■ **WORK ITEM**
In the entries below, some lines contain "which"; work out how many and answer with the figure only.

Dataset entries:

════

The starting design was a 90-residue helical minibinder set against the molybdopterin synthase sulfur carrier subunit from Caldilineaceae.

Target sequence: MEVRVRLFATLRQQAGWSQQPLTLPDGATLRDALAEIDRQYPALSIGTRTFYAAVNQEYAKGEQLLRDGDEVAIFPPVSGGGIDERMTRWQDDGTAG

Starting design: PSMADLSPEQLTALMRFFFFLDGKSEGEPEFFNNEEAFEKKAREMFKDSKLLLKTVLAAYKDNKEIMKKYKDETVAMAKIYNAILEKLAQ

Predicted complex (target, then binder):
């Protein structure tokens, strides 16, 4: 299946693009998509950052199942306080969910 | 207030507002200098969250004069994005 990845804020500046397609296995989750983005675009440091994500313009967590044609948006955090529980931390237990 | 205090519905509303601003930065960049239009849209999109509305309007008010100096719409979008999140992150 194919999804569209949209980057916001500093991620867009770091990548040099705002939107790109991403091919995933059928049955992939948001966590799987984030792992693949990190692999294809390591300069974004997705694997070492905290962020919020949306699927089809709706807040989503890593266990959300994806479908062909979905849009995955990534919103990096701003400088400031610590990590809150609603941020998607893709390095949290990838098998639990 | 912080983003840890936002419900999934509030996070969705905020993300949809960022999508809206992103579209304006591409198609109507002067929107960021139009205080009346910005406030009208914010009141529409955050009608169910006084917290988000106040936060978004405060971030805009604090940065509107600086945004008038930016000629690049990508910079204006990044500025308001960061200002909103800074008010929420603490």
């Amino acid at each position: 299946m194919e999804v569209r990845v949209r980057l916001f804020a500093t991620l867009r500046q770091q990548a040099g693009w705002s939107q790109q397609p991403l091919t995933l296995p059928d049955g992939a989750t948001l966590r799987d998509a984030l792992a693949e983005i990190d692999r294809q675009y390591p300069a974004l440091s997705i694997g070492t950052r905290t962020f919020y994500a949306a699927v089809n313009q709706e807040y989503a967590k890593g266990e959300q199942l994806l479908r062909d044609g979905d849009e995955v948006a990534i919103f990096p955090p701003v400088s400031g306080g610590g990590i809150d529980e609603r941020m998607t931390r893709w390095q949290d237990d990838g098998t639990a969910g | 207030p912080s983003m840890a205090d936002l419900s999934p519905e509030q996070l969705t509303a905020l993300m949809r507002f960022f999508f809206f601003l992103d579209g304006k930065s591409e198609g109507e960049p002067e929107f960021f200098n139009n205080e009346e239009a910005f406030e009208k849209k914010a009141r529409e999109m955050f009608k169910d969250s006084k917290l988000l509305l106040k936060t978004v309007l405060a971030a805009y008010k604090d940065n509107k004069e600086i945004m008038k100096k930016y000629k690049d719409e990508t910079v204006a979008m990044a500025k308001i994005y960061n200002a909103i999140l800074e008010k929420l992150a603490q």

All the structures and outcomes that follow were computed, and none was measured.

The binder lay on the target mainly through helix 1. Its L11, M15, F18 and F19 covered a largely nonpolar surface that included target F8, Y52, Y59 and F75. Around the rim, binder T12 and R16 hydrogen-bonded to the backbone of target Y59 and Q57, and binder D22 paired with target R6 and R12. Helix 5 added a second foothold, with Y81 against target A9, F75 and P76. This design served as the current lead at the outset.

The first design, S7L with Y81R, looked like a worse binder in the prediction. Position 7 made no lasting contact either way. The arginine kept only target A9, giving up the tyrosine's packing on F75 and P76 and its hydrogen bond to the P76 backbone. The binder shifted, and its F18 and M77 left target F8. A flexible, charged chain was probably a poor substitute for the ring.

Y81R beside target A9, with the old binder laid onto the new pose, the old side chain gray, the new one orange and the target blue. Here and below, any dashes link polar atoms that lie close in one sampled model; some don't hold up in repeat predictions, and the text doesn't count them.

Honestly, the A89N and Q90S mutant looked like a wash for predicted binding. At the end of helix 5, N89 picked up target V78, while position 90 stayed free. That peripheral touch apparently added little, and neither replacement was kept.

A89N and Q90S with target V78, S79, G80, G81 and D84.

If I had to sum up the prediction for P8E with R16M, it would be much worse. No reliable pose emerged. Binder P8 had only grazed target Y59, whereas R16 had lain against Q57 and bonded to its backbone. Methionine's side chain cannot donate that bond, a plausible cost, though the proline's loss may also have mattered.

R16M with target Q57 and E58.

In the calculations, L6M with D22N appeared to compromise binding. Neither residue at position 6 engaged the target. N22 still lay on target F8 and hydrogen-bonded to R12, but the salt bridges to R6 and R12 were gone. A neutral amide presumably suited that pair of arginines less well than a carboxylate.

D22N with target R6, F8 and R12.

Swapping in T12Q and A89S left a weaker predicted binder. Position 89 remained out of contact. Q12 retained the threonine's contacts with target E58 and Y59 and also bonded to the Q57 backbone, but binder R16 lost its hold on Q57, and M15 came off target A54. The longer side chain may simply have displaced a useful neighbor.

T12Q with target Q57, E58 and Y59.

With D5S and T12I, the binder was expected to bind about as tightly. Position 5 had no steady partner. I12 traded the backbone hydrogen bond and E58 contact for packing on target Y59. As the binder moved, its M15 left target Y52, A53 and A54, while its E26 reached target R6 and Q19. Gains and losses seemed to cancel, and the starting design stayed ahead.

════

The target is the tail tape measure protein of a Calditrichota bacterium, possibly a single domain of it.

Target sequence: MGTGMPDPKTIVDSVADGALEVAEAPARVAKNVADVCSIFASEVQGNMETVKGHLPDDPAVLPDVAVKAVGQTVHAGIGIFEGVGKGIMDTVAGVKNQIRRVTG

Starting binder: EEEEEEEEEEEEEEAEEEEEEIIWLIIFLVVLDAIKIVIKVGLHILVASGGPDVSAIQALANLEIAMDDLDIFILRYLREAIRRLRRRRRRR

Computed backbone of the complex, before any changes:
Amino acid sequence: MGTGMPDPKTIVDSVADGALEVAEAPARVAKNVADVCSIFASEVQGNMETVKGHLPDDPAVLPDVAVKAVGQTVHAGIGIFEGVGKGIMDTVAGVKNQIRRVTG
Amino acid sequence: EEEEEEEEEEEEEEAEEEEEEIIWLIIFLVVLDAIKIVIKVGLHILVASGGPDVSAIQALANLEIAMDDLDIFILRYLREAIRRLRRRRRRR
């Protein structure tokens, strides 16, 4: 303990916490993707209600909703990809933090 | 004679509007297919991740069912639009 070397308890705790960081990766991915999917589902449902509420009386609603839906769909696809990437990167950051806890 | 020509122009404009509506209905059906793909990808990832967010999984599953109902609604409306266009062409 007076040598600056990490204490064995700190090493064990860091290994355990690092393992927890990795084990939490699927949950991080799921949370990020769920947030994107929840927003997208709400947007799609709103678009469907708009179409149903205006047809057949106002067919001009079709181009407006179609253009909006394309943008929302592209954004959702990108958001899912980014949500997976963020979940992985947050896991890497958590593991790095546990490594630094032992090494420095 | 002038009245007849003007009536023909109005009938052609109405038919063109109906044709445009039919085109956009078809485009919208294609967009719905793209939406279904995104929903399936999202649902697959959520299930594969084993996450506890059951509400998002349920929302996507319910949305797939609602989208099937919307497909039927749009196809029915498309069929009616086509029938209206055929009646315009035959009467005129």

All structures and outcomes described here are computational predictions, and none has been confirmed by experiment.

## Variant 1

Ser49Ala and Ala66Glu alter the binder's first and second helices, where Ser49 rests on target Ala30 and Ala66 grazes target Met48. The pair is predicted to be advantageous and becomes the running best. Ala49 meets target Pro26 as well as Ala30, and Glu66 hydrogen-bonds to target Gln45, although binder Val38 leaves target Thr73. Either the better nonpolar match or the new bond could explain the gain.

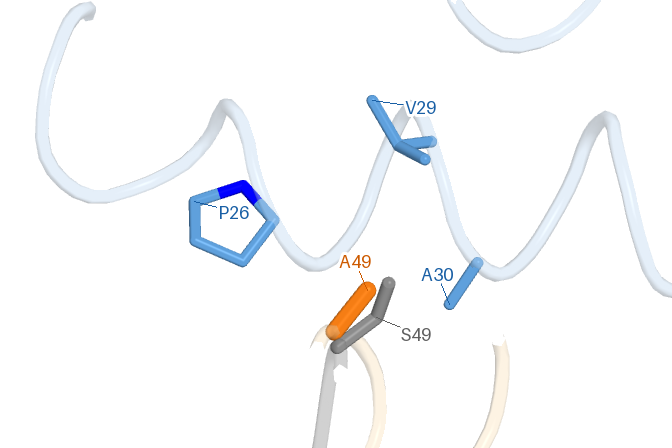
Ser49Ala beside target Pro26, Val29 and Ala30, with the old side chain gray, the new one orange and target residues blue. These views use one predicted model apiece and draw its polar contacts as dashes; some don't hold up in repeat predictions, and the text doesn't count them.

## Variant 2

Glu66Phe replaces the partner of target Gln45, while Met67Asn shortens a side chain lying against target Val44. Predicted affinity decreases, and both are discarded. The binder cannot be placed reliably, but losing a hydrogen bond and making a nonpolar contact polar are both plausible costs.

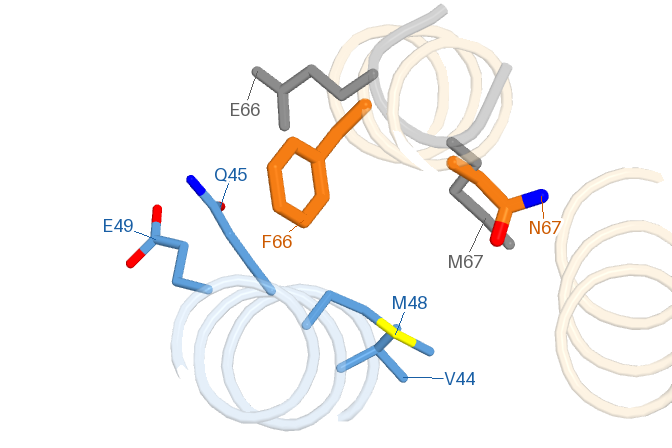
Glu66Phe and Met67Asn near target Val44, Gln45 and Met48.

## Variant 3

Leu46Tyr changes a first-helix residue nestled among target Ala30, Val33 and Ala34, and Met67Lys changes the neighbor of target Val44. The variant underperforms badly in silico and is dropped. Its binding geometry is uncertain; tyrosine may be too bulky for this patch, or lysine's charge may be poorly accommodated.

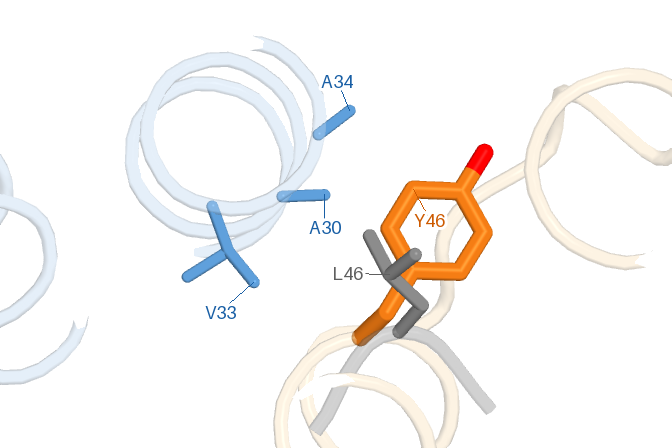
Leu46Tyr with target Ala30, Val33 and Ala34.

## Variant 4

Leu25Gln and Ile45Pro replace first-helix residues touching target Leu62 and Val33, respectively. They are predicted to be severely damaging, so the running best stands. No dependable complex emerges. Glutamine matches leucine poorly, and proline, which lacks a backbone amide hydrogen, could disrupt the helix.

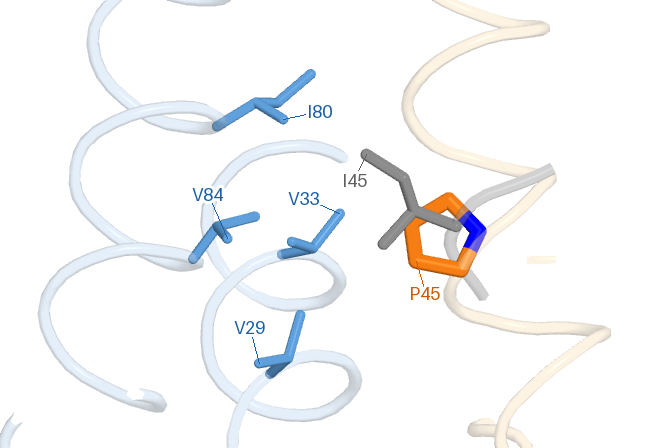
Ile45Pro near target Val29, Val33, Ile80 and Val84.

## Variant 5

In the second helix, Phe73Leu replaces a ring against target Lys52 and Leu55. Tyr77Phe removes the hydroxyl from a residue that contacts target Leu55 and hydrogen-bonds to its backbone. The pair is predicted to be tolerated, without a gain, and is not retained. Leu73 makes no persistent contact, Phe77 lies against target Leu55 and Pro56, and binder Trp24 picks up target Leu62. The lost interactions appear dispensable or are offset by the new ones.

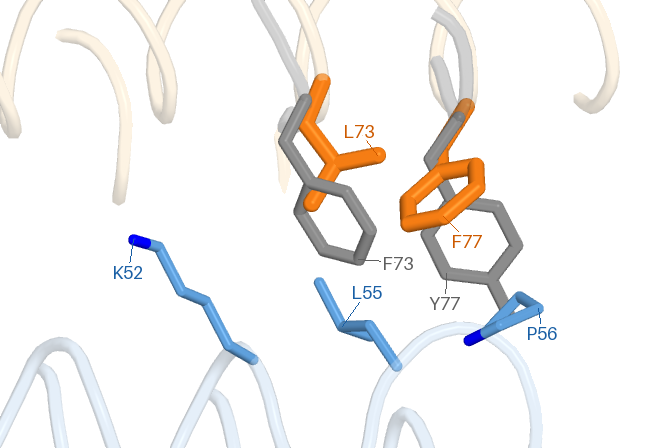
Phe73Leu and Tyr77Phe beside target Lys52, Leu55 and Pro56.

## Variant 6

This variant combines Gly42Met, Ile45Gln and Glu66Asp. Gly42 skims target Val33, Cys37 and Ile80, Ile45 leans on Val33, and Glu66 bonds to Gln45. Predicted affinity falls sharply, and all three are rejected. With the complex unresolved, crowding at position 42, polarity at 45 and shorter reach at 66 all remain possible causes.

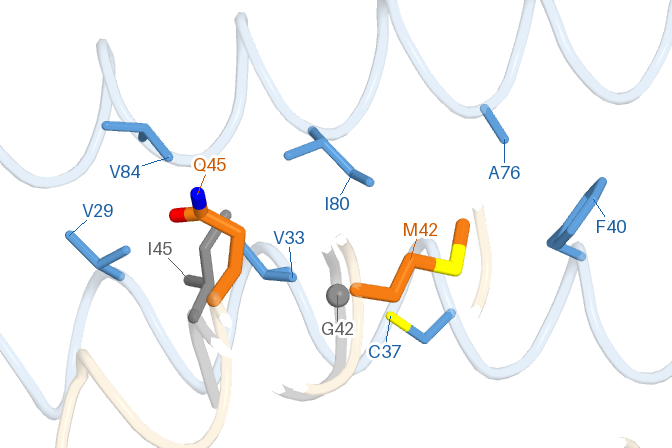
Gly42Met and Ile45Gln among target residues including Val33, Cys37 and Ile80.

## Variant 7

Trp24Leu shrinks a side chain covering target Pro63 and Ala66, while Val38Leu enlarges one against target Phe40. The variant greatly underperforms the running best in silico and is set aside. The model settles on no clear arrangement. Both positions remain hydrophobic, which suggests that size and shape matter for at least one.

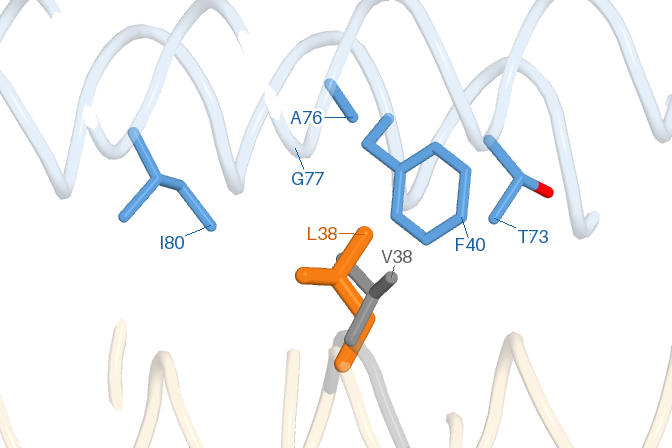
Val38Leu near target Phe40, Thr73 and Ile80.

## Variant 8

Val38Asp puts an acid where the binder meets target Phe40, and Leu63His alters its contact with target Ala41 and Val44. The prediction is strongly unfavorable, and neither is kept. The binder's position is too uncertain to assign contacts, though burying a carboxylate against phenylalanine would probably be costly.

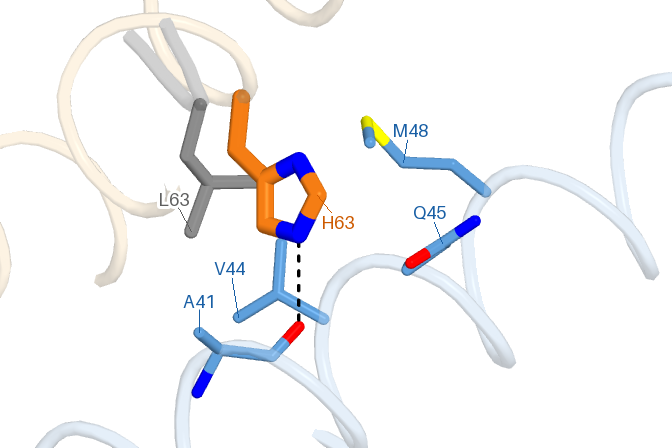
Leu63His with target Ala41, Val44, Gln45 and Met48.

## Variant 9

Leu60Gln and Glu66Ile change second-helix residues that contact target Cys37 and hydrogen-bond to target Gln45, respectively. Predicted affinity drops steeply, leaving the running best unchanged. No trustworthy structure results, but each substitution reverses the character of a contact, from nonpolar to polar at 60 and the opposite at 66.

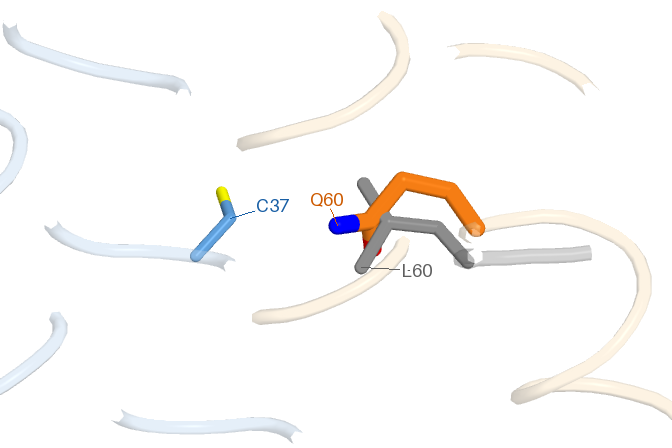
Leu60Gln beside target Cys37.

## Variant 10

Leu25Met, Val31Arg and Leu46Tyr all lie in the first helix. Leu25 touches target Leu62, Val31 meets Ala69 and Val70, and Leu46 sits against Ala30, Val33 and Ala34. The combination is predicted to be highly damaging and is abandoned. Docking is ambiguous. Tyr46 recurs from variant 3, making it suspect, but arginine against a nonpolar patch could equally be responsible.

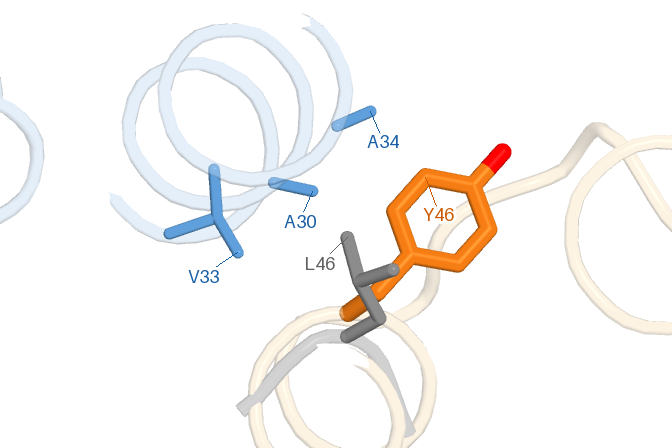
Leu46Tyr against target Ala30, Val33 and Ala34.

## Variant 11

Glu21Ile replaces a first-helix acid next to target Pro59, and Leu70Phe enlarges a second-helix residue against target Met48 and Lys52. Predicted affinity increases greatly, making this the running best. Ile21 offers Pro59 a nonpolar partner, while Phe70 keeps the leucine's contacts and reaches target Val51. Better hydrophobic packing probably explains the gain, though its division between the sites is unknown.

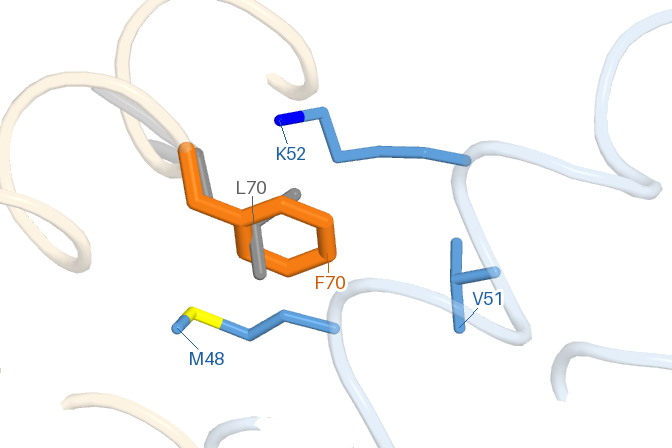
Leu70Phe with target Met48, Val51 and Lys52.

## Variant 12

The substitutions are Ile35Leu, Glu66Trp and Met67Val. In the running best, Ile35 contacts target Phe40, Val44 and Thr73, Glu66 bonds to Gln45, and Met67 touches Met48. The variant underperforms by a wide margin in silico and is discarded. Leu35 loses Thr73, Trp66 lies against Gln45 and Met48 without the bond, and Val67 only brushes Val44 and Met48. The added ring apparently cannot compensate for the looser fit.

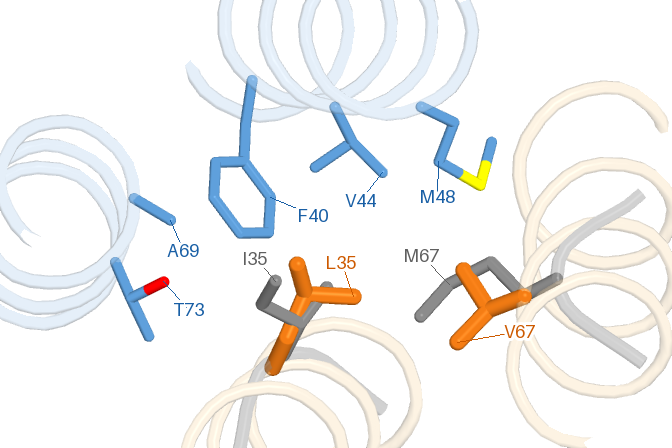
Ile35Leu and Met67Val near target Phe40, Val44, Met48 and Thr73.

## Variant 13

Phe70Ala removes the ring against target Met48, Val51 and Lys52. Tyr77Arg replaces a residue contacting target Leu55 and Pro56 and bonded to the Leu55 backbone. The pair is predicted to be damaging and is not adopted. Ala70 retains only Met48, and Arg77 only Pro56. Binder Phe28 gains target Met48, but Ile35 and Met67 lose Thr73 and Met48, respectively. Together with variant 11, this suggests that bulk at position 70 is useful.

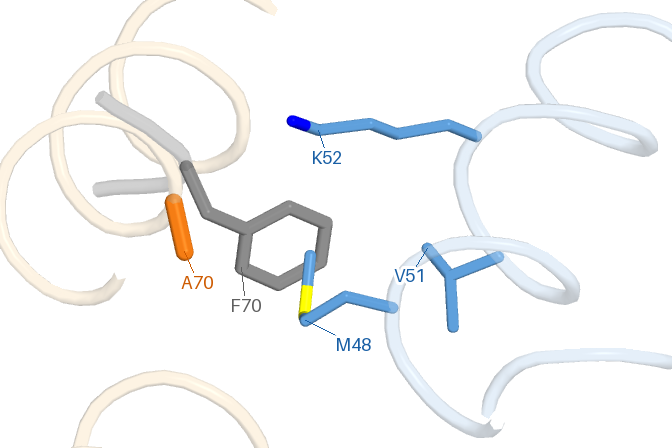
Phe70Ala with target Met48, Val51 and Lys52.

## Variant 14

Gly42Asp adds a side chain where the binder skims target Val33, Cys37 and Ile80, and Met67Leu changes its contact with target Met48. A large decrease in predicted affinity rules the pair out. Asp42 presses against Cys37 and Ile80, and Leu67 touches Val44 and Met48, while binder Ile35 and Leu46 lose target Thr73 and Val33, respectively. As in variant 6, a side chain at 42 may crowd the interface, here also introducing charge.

════

■ **SOLVED EXERCISE**
2